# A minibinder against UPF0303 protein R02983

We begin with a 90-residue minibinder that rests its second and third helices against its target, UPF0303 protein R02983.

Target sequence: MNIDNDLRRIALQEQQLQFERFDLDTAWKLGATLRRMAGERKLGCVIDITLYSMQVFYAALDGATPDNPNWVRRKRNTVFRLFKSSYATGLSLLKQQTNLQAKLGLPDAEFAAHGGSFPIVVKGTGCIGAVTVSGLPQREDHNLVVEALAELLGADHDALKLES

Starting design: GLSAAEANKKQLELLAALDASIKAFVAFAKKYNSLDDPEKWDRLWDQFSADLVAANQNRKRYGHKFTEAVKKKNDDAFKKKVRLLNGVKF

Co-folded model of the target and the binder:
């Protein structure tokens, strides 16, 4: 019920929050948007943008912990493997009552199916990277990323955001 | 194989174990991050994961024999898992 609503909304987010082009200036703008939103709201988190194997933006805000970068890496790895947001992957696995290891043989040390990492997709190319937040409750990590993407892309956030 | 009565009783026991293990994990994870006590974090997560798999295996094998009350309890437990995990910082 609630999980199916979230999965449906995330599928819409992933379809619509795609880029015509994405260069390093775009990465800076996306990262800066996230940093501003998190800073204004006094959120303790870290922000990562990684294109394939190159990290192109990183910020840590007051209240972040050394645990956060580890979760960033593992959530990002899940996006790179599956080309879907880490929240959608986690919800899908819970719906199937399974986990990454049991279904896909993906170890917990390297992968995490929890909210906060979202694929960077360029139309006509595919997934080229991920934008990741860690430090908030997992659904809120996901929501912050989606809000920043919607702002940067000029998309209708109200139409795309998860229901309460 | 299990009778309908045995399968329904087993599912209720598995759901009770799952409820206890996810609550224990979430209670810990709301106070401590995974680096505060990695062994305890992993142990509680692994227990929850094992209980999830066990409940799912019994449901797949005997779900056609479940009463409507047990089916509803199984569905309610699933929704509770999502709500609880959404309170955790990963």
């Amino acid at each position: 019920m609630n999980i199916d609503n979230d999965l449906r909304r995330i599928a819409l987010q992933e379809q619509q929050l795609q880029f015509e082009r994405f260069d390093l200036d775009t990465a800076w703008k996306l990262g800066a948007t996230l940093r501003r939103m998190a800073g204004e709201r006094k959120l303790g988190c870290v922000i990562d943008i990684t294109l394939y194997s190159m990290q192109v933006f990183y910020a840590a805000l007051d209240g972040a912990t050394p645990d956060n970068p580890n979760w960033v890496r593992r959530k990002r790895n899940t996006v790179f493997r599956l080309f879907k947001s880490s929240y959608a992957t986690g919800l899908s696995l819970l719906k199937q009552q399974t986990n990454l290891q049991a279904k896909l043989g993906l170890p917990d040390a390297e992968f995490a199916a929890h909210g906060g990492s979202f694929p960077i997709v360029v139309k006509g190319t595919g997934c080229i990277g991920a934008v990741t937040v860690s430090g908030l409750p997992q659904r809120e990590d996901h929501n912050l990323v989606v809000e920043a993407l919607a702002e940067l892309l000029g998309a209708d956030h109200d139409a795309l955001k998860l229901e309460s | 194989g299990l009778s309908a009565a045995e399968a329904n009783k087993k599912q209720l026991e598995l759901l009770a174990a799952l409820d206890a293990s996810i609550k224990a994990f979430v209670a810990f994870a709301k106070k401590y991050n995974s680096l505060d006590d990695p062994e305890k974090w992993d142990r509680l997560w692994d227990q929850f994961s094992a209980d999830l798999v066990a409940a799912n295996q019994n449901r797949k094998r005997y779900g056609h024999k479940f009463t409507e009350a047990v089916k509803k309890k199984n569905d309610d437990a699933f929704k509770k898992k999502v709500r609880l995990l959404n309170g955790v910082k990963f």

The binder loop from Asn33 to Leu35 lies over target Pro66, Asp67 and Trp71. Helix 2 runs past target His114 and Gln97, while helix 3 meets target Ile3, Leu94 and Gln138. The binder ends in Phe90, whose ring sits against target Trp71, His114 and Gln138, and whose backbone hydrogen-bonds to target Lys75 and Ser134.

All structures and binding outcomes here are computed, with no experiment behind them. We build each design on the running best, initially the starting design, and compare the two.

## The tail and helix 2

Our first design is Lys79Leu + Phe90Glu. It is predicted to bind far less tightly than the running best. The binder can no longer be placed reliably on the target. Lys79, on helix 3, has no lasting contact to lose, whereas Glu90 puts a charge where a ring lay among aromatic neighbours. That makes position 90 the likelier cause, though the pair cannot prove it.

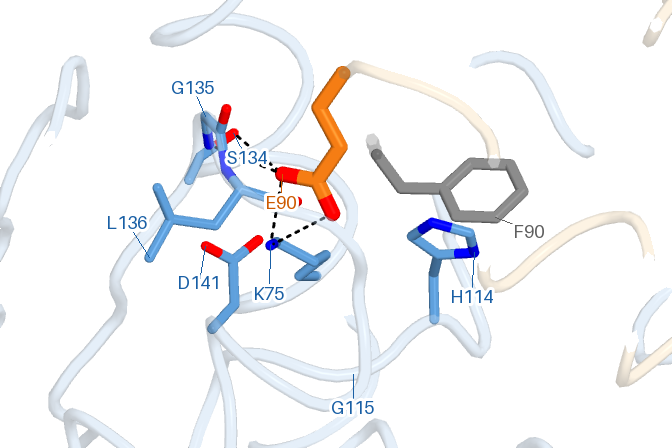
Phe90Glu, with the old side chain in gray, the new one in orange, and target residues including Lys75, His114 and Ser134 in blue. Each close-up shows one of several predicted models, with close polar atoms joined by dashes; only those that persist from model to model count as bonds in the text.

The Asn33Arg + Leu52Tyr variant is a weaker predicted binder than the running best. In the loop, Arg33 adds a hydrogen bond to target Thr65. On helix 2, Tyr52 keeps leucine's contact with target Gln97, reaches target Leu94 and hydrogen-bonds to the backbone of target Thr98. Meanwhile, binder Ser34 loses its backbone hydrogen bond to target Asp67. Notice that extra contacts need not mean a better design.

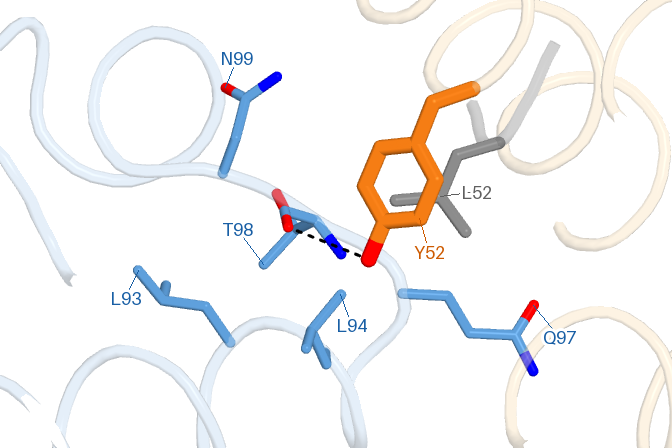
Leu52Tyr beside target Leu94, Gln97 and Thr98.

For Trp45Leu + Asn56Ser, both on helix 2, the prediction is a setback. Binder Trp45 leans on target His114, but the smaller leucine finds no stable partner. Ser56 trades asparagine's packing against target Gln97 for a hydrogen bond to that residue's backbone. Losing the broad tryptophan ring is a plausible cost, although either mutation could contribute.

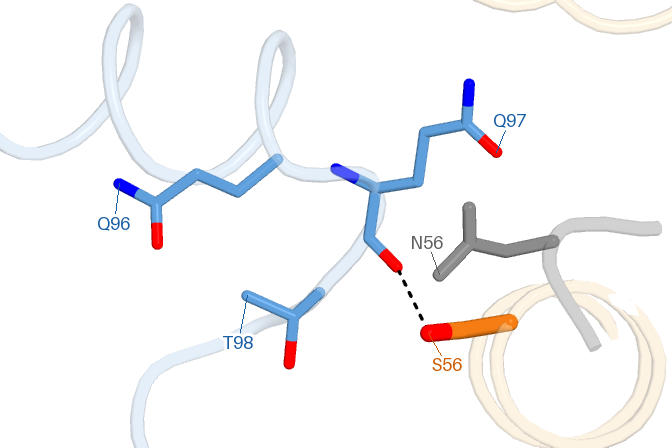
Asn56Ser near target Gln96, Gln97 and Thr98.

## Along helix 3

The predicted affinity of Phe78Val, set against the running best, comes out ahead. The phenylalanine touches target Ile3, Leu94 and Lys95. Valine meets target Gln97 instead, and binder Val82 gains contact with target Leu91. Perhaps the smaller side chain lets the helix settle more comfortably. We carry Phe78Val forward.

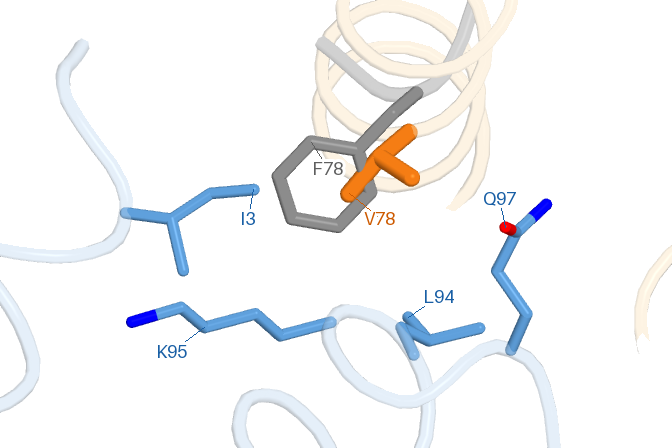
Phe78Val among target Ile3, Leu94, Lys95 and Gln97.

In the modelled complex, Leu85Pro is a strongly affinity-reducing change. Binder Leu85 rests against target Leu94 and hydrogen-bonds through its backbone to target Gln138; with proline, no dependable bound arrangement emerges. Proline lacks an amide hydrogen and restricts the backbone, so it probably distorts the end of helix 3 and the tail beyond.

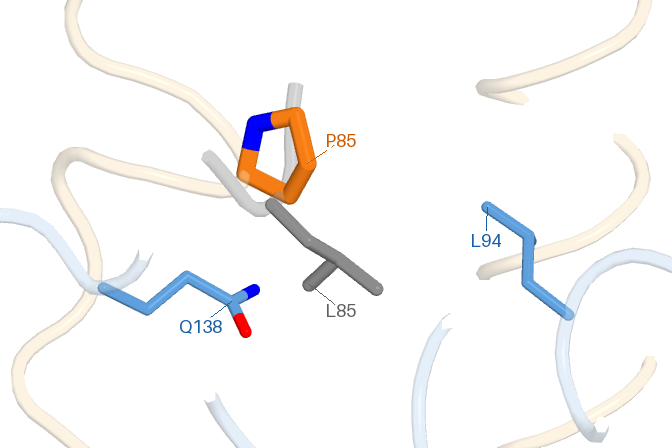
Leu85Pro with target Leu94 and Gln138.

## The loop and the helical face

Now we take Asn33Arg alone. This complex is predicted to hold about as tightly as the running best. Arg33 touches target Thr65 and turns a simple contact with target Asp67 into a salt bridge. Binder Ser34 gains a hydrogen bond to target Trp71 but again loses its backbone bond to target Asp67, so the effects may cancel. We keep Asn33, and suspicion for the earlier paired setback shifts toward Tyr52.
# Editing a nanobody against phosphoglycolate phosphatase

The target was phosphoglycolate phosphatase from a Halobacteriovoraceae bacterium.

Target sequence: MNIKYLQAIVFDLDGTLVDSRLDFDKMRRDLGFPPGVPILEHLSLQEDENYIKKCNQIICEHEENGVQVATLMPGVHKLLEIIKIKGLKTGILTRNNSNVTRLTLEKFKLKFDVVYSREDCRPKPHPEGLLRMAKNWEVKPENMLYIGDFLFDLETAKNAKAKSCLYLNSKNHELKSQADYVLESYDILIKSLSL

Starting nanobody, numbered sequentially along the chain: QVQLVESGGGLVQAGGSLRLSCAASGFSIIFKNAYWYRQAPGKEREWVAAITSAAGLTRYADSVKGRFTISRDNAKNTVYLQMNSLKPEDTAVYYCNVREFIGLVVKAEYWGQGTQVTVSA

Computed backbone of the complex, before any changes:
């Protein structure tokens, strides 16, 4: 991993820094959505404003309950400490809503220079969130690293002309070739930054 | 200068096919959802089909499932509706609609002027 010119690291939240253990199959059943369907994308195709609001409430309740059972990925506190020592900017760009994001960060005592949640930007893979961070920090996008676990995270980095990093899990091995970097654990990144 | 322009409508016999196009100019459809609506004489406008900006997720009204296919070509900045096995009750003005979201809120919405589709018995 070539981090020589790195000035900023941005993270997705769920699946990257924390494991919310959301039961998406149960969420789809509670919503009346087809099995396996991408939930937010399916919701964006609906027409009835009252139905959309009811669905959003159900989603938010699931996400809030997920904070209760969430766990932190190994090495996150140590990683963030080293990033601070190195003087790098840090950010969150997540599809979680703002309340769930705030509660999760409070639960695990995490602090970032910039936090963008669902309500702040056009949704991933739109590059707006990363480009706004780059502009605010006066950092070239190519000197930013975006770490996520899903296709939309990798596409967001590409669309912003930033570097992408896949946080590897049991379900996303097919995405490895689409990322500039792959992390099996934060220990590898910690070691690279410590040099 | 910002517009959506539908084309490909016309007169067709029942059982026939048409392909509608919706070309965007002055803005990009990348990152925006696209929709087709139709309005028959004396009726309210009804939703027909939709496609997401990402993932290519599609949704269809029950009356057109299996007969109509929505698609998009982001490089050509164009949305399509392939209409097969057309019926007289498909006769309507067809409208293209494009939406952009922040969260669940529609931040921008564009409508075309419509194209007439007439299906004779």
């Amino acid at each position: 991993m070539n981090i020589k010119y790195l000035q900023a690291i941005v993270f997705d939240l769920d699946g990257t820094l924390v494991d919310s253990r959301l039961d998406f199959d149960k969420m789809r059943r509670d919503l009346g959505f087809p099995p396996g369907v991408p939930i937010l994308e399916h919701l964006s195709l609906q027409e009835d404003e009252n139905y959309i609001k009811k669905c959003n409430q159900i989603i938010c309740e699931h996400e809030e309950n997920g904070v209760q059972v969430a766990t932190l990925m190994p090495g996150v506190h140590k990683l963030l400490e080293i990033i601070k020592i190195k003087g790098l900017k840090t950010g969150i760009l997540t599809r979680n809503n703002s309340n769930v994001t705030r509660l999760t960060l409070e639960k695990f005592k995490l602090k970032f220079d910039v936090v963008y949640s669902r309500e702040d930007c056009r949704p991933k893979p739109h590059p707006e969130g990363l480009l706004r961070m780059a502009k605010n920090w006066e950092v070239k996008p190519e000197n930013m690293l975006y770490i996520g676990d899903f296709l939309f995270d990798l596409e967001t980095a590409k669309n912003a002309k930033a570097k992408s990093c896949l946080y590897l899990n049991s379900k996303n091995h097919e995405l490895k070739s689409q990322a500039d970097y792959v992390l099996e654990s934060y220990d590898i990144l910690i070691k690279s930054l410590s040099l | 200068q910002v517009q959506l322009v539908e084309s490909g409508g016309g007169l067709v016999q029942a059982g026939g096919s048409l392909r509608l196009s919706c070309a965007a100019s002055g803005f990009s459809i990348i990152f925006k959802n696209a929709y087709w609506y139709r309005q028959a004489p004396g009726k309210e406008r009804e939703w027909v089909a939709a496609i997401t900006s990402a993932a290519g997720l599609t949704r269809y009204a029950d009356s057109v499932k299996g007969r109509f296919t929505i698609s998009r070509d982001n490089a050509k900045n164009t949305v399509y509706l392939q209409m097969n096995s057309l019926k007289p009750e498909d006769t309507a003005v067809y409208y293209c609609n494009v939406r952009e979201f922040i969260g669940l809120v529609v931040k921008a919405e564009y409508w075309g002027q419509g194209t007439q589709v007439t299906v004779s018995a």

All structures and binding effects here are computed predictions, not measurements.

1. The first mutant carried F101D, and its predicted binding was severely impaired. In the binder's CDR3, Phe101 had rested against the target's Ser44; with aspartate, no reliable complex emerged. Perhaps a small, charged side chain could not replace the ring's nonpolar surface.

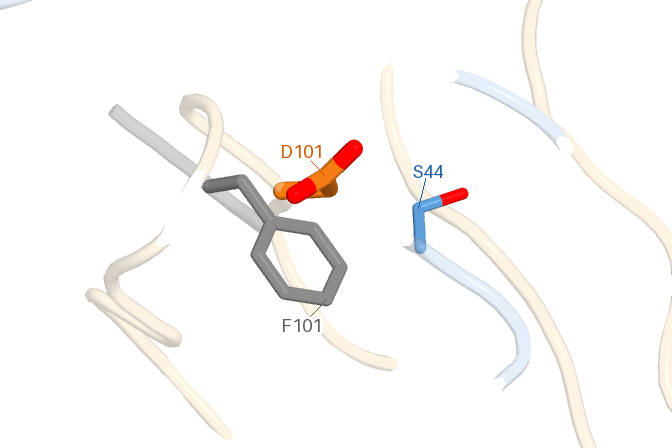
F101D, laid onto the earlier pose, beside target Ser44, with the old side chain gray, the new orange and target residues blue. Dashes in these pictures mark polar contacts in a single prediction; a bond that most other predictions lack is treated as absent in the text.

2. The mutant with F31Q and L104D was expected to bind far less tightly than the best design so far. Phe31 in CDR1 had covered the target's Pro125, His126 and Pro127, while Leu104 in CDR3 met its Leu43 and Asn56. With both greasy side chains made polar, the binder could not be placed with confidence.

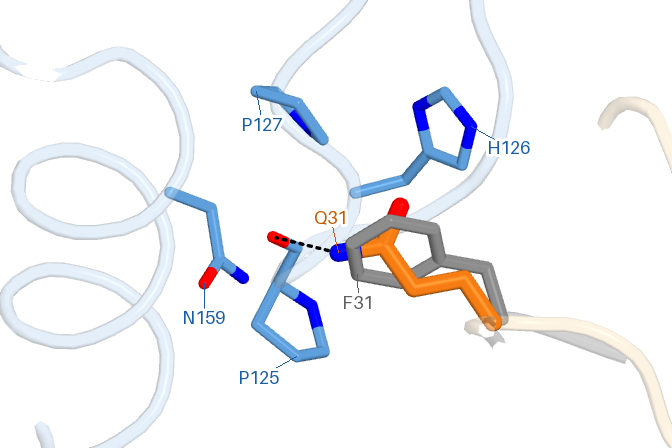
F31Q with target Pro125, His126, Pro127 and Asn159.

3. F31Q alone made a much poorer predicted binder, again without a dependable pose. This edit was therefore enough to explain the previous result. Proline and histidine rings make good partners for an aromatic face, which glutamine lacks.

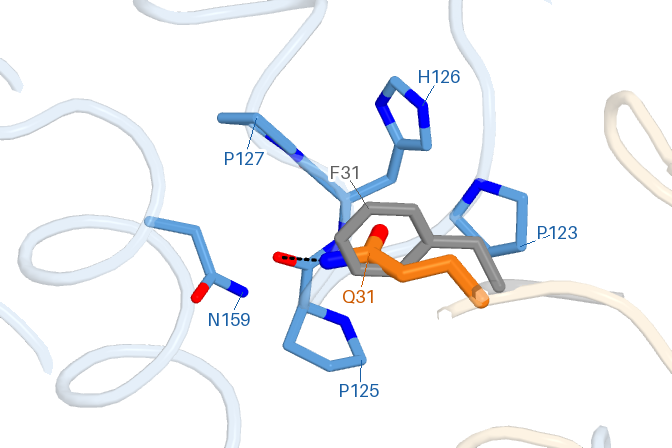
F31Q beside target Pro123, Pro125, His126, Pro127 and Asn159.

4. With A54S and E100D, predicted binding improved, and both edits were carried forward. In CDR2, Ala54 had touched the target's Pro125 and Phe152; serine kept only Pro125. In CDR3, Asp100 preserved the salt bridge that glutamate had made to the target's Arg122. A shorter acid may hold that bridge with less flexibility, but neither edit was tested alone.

▸ EXERCISE DETAILS
Every line above in which the word "nanobody" occurs needs to be copied.

▸ TASK OUTPUT
# Editing a nanobody against phosphoglycolate phosphatase
Starting nanobody, numbered sequentially along the chain: QVQLVESGGGLVQAGGSLRLSCAASGFSIIFKNAYWYRQAPGKEREWVAAITSAAGLTRYADSVKGRFTISRDNAKNTVYLQMNSLKPEDTAVYYCNVREFIGLVVKAEYWGQGTQVTVSA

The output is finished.